### Instructions for the task
Write out, word for word, every line from the one containing "HC Phe54 to Leu, laid" through the final line of the records.
** Supplied records follows **
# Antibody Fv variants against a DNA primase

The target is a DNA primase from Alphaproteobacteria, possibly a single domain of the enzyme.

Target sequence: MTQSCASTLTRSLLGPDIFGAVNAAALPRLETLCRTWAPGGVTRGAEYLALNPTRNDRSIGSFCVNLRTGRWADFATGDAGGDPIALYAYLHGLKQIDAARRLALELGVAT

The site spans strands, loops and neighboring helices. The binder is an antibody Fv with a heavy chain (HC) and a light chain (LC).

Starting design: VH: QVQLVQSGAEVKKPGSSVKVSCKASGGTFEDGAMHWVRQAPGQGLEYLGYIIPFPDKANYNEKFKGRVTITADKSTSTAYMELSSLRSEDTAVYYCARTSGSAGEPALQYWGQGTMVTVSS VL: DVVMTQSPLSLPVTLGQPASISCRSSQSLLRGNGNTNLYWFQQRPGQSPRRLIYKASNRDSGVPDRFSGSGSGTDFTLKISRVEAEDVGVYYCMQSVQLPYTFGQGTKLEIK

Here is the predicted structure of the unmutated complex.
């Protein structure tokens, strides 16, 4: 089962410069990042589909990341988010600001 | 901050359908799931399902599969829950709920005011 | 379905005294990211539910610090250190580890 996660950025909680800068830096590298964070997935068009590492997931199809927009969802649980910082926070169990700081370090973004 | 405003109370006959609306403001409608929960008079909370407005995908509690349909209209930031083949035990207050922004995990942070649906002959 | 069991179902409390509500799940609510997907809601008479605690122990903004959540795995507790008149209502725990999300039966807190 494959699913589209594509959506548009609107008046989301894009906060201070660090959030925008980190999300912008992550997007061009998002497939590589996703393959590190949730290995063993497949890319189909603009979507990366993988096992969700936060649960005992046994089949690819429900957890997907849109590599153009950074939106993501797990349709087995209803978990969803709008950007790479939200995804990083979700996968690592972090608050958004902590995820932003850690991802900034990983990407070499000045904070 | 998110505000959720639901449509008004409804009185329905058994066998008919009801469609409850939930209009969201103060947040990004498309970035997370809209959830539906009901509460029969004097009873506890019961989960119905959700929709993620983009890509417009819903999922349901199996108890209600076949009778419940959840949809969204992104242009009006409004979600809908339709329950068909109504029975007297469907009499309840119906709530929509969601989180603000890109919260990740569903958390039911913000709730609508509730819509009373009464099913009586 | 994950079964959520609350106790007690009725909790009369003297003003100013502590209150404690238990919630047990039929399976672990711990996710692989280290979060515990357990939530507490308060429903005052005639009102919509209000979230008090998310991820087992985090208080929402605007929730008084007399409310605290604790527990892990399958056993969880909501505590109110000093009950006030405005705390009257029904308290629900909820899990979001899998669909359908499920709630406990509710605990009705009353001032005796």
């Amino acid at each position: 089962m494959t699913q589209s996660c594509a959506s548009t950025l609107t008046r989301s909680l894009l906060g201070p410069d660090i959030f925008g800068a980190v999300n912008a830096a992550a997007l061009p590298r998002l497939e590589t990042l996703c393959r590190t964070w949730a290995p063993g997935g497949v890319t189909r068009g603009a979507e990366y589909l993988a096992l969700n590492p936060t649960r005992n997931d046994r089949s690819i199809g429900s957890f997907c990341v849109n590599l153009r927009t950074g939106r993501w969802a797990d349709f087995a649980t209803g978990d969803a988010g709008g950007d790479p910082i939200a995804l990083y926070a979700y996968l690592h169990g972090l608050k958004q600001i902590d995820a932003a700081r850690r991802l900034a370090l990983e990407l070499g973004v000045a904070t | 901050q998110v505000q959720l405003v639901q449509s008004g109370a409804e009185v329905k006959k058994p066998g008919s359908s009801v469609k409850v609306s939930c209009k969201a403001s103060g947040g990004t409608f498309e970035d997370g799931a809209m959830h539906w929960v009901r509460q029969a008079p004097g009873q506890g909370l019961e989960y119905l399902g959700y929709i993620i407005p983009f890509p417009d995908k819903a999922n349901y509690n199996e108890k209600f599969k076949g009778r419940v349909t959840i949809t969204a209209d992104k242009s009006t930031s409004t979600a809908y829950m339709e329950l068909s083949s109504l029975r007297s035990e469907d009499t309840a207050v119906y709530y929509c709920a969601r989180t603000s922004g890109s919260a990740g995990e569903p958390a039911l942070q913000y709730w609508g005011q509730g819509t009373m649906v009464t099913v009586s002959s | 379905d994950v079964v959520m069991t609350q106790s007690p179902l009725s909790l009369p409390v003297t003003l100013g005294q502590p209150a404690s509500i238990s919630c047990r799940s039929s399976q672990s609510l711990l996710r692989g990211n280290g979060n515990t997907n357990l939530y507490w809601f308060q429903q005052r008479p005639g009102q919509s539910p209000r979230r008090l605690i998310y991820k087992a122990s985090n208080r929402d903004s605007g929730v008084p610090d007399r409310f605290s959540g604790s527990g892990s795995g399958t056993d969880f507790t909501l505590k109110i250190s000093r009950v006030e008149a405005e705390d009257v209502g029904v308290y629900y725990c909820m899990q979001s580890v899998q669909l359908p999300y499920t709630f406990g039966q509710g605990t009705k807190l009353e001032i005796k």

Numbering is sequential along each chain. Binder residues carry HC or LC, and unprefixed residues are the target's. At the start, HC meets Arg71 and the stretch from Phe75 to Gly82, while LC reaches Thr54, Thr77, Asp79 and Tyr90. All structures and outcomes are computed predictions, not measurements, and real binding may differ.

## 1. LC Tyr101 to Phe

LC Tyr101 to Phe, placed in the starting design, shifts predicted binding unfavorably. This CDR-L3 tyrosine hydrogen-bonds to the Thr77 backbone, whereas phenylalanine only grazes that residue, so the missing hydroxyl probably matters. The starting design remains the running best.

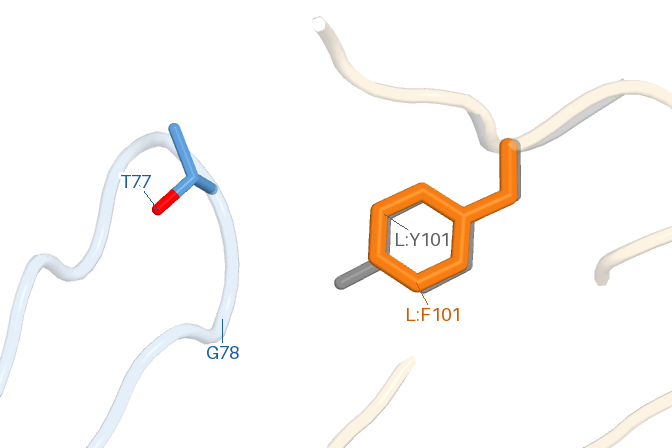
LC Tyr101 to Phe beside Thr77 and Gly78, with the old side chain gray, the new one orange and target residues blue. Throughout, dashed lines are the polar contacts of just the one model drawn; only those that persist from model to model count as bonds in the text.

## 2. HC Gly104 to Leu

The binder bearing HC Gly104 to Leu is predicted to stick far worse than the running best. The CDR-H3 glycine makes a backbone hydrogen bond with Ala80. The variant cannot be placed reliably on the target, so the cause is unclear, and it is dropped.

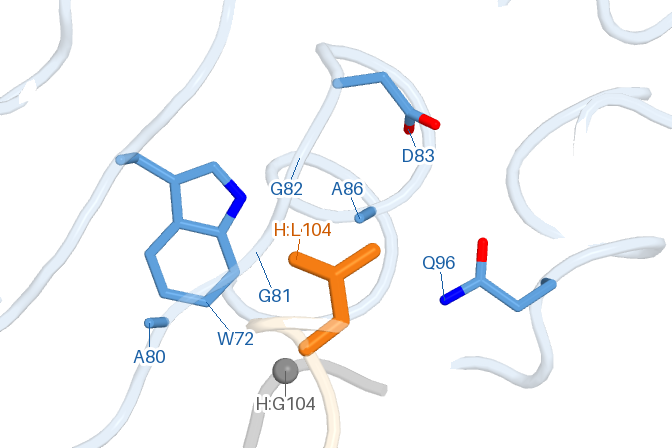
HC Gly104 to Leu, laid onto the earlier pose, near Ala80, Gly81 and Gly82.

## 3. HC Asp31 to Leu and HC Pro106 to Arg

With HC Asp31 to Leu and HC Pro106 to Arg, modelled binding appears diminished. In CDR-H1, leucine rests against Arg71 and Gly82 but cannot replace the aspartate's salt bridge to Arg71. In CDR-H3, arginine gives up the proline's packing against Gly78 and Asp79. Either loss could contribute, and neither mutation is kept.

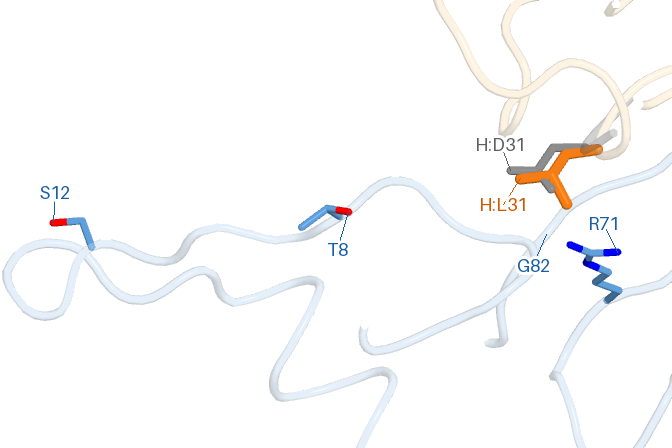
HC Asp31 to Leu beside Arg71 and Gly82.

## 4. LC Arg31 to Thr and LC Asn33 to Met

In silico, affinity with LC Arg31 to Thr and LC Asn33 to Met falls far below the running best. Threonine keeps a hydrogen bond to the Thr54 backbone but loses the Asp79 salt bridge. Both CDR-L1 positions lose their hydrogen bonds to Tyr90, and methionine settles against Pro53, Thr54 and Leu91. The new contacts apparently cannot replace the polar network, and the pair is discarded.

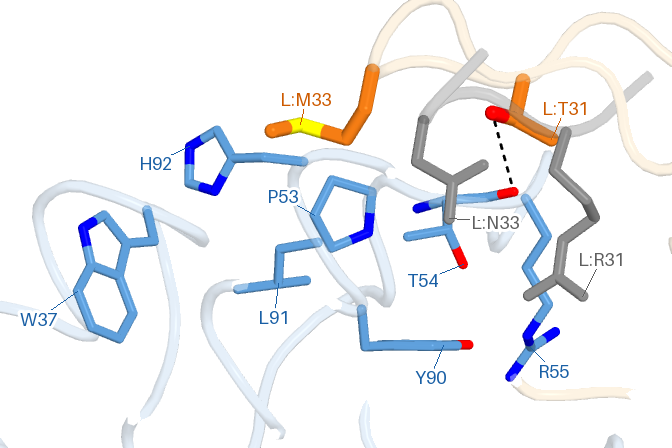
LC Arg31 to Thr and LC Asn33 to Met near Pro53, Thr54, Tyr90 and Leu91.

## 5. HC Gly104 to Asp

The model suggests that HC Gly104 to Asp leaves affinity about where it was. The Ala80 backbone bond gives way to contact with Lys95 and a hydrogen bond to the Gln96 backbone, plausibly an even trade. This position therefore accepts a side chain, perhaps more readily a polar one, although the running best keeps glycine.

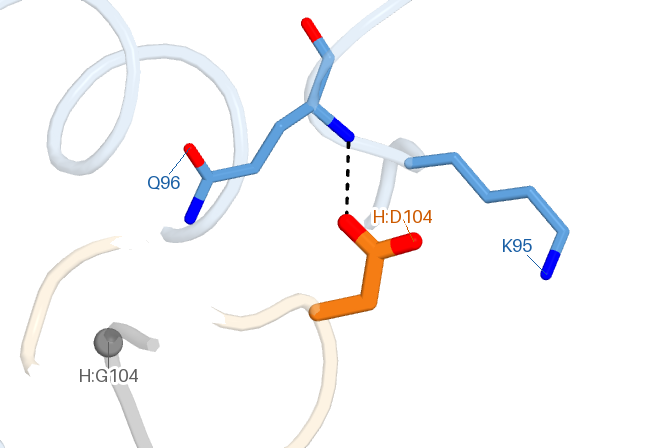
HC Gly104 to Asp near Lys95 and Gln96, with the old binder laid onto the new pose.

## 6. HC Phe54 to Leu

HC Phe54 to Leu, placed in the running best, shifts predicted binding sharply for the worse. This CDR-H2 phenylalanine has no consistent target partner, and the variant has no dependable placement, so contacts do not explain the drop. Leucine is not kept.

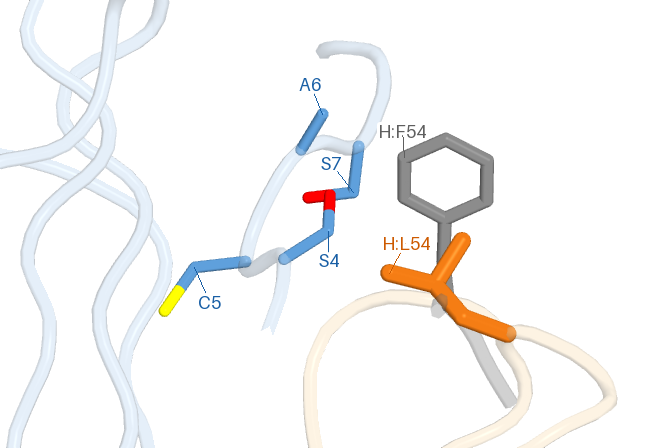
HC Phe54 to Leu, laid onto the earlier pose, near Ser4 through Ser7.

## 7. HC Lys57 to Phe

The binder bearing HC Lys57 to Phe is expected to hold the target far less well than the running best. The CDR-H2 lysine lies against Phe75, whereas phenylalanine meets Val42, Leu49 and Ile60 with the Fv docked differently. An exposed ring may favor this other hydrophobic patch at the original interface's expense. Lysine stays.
** End of Supplied records **
### Task output
HC Phe54 to Leu, laid onto the earlier pose, near Ser4 through Ser7.

## 7. HC Lys57 to Phe

The binder bearing HC Lys57 to Phe is expected to hold the target far less well than the running best. The CDR-H2 lysine lies against Phe75, whereas phenylalanine meets Val42, Leu49 and Ile60 with the Fv docked differently. An exposed ring may favor this other hydrophobic patch at the original interface's expense. Lysine stays.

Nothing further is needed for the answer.